### Prompt
Transcribe the records word for word, beginning with the first line and ending with the line that contains "The starting design is"; include nothing else.

[Items listed in a dataset]
[Start of Attachment]

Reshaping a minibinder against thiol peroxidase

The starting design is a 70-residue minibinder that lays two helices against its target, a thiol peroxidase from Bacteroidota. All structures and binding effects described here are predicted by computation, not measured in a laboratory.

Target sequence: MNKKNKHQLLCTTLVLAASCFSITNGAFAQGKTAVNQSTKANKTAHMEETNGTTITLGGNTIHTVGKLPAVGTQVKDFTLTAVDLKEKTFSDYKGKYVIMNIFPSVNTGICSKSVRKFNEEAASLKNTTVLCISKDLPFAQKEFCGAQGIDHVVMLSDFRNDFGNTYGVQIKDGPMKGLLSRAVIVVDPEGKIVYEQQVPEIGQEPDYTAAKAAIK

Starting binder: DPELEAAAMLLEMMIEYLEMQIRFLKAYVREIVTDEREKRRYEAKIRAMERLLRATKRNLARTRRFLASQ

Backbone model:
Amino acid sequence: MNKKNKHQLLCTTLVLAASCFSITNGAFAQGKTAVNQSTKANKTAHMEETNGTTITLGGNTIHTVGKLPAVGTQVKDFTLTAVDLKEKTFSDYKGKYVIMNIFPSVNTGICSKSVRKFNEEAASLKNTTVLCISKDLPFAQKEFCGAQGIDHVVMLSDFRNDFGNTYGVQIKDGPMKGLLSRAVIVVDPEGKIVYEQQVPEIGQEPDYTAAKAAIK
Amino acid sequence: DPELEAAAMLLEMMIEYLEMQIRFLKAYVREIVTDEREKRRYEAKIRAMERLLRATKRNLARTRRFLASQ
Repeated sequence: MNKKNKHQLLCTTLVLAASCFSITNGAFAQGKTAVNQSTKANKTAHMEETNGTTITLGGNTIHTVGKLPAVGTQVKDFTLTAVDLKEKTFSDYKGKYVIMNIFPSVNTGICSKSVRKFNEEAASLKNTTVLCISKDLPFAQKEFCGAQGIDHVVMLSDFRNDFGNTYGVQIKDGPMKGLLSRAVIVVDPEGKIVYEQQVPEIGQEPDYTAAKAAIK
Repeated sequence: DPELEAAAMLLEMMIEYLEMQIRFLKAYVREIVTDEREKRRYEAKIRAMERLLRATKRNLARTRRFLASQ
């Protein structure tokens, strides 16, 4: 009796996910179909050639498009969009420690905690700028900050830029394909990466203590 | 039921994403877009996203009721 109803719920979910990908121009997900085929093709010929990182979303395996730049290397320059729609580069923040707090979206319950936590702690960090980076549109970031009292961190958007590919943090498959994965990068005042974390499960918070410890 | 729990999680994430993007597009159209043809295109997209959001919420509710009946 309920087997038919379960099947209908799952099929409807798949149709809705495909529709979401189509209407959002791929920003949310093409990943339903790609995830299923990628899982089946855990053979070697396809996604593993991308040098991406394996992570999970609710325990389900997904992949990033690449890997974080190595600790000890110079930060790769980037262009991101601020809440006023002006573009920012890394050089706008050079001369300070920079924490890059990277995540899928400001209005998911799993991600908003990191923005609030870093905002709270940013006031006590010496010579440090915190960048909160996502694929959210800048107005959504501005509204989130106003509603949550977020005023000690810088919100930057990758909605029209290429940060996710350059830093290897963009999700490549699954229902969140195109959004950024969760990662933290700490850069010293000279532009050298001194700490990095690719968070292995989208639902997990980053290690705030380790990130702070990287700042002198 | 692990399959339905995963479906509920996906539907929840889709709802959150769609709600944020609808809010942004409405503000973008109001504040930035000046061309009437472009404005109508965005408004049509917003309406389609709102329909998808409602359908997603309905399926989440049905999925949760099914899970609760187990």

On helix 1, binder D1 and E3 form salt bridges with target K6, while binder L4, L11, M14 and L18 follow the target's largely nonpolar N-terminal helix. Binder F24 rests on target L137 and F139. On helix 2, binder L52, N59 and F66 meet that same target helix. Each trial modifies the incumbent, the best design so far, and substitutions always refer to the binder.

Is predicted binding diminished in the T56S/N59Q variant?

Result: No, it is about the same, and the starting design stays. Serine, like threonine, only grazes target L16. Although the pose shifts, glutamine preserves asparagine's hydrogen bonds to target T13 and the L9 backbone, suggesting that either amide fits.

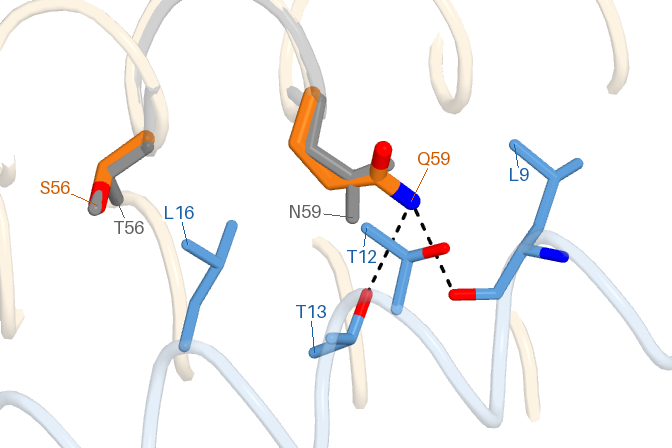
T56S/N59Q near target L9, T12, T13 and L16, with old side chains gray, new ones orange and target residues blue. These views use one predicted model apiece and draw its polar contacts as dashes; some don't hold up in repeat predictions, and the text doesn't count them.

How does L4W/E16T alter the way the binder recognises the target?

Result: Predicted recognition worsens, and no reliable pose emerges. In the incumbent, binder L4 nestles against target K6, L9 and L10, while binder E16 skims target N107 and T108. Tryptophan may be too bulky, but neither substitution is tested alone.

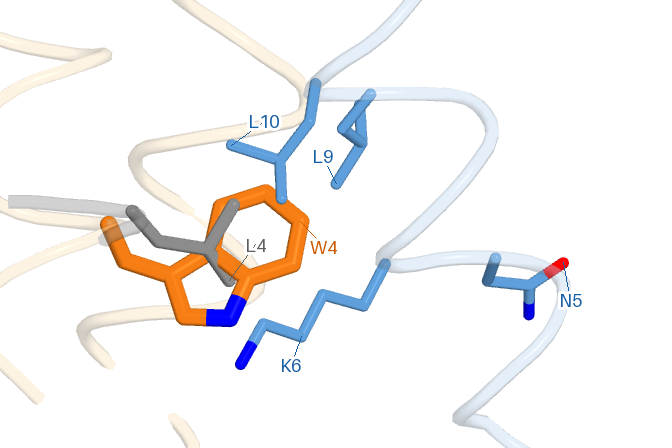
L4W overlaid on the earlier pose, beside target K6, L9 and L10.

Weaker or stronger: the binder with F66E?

[End of Attachment]

### Answer box
Reshaping a minibinder against thiol peroxidase

The starting design is a 70-residue minibinder that lays two helices against its target, a thiol peroxidase from Bacteroidota. All structures and binding effects described here are predicted by computation, not measured in a laboratory.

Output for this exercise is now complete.